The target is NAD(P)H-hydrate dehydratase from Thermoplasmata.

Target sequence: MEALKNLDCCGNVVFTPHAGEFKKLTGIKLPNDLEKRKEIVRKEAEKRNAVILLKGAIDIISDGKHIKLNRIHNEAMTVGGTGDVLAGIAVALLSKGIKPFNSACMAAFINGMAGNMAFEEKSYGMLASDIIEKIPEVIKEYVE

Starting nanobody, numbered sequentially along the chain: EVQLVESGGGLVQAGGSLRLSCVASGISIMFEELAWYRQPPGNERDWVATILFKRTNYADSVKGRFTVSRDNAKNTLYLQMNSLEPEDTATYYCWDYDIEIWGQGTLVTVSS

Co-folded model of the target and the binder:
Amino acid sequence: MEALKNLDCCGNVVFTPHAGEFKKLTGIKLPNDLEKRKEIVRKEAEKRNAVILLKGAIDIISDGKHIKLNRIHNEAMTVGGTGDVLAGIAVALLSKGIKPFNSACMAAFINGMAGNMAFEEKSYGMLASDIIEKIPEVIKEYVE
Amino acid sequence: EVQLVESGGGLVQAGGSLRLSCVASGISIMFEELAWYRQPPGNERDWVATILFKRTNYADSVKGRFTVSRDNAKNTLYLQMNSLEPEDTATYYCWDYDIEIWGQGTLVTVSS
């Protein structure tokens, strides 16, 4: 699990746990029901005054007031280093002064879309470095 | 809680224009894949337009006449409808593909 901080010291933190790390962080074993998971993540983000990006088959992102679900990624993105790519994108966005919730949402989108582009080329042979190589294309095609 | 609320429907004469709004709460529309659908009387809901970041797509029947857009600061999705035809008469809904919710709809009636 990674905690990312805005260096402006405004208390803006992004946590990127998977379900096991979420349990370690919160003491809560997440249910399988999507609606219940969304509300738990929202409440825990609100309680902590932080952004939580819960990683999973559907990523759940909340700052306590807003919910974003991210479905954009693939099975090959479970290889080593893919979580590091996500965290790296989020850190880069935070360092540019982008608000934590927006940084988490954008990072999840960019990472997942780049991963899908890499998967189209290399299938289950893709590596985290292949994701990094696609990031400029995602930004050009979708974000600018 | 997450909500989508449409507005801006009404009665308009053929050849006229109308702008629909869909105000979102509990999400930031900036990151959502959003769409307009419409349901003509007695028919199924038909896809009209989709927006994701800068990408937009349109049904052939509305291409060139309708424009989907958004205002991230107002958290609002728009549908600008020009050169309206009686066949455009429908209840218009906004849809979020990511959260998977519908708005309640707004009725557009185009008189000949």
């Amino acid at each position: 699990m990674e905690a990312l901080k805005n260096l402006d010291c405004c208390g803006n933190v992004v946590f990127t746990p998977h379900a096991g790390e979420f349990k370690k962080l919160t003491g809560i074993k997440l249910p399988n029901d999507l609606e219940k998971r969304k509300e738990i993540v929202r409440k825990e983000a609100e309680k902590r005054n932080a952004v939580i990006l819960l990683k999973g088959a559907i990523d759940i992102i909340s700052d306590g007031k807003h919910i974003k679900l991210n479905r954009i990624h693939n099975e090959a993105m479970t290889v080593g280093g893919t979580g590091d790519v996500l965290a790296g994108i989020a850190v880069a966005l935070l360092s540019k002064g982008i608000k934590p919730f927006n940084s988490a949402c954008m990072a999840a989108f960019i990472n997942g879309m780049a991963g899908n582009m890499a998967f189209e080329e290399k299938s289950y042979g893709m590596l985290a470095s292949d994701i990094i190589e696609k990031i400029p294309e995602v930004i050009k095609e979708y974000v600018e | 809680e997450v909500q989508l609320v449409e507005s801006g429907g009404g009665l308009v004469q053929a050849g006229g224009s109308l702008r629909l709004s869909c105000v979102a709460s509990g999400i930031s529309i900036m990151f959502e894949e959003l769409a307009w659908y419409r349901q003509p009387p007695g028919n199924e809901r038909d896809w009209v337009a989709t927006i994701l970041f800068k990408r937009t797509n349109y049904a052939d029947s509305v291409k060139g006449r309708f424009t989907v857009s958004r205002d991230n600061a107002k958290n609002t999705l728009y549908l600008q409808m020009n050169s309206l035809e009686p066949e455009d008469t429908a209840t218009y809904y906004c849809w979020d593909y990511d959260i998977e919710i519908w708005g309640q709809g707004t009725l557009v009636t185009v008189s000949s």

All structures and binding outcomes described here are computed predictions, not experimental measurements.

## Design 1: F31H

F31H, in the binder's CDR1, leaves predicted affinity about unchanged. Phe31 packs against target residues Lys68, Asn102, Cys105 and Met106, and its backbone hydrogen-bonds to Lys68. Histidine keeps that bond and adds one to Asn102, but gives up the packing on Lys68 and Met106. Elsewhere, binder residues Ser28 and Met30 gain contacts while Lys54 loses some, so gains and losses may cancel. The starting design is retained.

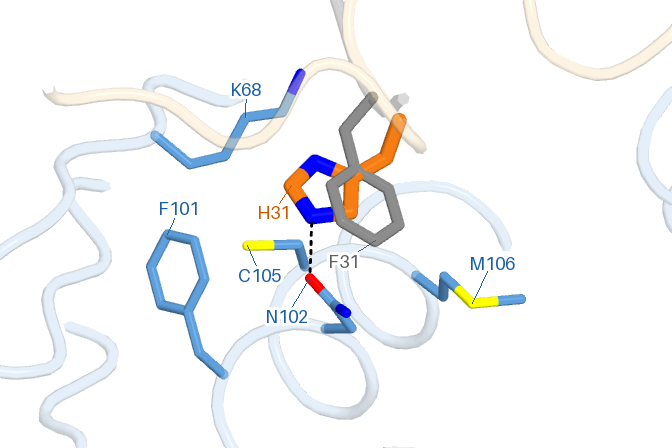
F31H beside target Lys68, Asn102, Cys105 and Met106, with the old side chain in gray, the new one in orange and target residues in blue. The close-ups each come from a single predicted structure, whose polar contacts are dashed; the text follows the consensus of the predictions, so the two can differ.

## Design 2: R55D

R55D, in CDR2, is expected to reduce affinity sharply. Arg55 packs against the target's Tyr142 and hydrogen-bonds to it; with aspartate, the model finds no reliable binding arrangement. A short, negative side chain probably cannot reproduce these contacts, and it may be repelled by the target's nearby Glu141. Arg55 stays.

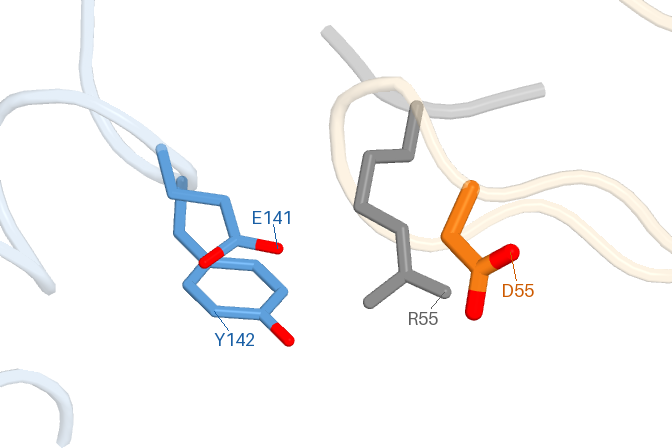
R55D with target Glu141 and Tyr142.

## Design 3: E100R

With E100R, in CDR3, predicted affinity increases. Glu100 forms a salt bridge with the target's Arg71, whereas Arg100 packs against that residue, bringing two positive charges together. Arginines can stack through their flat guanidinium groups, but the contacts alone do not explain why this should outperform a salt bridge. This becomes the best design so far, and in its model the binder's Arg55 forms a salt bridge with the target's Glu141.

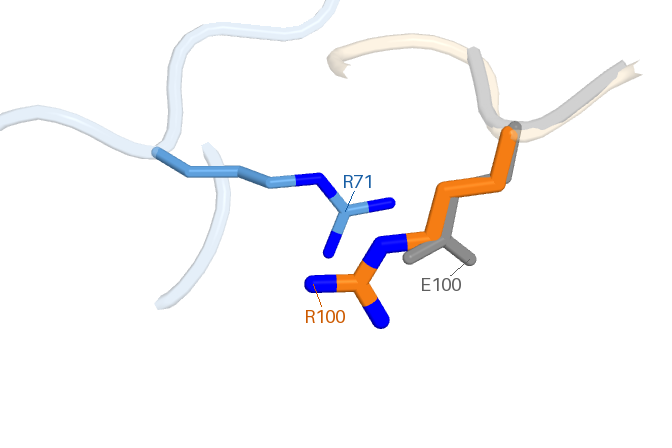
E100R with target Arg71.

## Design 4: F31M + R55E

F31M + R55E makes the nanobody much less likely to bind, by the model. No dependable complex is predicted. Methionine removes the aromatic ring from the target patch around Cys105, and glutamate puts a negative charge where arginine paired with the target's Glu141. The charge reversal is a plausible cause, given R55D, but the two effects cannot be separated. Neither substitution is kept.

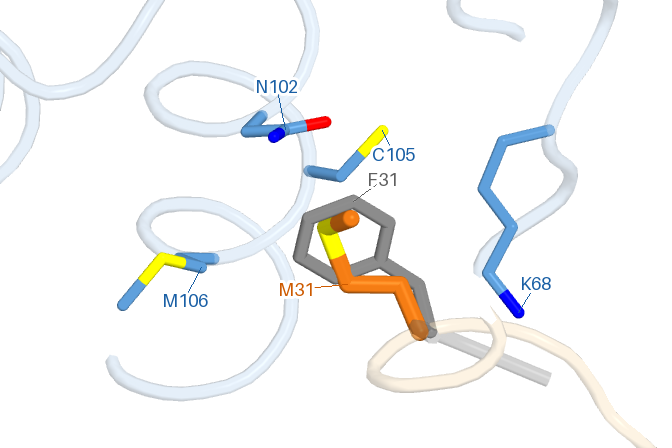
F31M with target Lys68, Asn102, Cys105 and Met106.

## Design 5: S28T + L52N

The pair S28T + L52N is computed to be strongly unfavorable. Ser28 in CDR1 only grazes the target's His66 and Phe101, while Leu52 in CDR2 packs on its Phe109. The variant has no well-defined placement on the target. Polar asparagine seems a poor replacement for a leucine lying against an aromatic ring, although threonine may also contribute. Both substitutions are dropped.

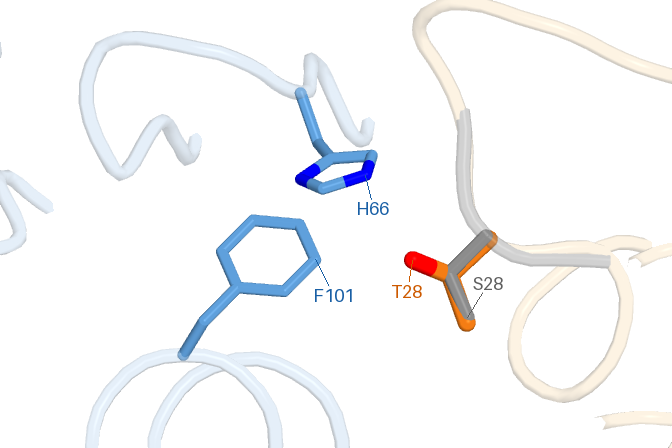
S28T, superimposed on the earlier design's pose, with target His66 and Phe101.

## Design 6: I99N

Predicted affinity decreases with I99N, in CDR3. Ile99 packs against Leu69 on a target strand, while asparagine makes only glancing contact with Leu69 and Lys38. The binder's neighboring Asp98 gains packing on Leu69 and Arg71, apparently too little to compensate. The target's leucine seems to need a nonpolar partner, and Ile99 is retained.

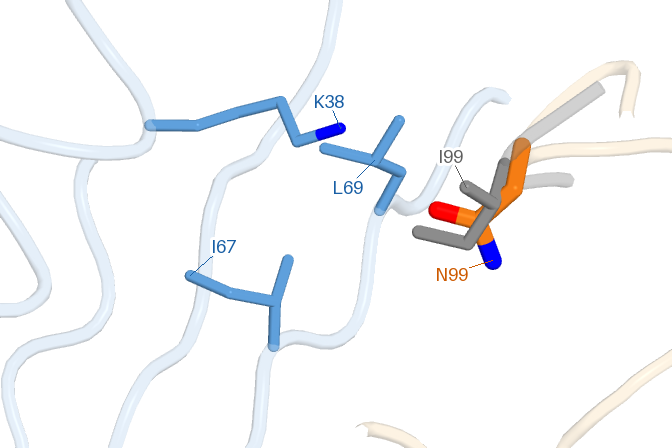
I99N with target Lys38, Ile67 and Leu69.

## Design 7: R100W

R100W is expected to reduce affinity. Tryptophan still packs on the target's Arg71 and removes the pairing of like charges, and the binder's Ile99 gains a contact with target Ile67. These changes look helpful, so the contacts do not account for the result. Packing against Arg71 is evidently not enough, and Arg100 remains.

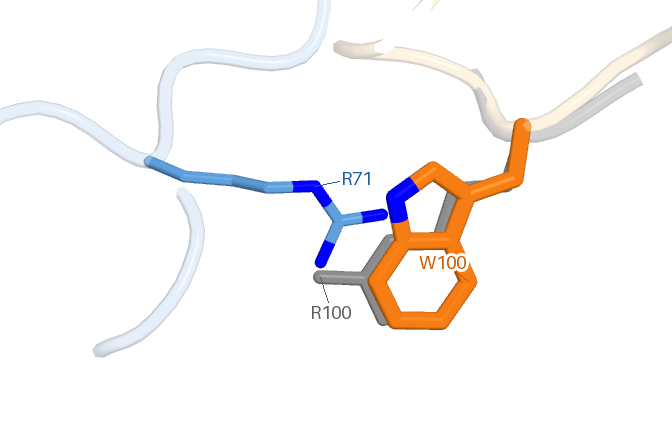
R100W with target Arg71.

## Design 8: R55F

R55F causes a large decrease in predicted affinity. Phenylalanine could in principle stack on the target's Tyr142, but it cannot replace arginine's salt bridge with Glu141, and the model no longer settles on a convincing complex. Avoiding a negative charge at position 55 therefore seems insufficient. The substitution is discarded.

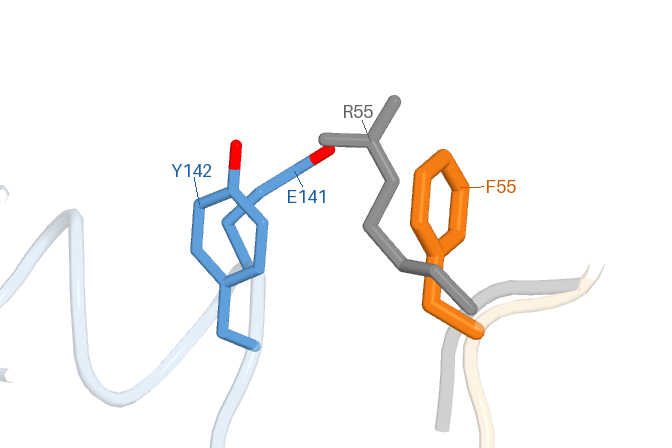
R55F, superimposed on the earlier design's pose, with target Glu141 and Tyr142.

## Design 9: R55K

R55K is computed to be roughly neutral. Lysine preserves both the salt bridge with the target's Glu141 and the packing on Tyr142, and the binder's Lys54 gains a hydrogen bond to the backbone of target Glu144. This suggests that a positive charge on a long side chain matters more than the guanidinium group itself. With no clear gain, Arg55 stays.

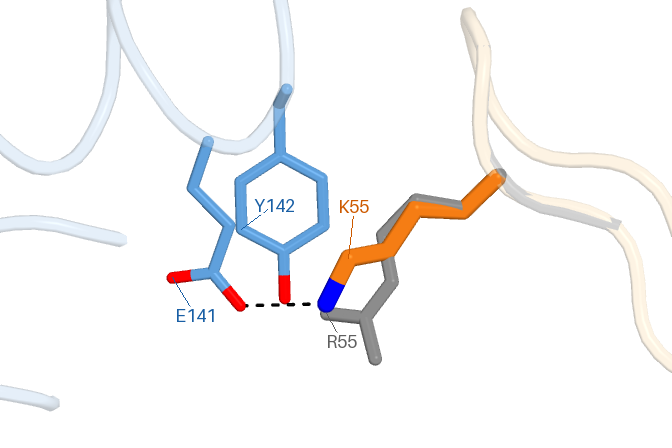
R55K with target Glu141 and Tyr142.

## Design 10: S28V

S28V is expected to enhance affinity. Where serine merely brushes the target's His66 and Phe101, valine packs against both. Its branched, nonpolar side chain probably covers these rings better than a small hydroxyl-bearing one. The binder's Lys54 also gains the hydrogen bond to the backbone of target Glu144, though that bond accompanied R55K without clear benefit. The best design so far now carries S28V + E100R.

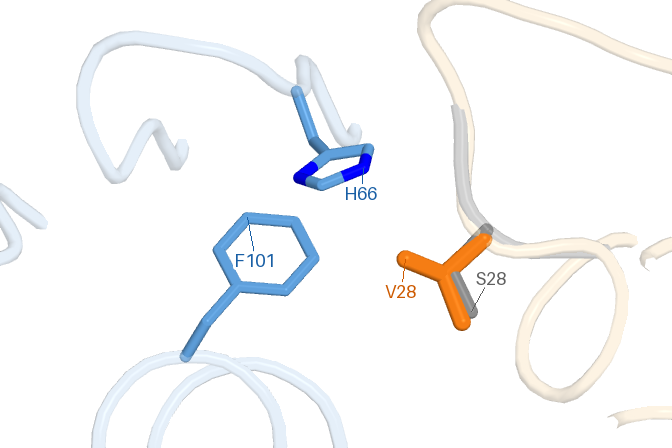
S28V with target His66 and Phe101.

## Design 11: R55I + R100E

Your objective: Leaving each picture behind, please give again exactly the lines above from the one with "## Design 1: F31H" through the one with "## Design 2: R55D", both included, and no others.

Expected answer:
## Design 1: F31H

F31H, in the binder's CDR1, leaves predicted affinity about unchanged. Phe31 packs against target residues Lys68, Asn102, Cys105 and Met106, and its backbone hydrogen-bonds to Lys68. Histidine keeps that bond and adds one to Asn102, but gives up the packing on Lys68 and Met106. Elsewhere, binder residues Ser28 and Met30 gain contacts while Lys54 loses some, so gains and losses may cancel. The starting design is retained.

F31H beside target Lys68, Asn102, Cys105 and Met106, with the old side chain in gray, the new one in orange and target residues in blue. The close-ups each come from a single predicted structure, whose polar contacts are dashed; the text follows the consensus of the predictions, so the two can differ.

## Design 2: R55D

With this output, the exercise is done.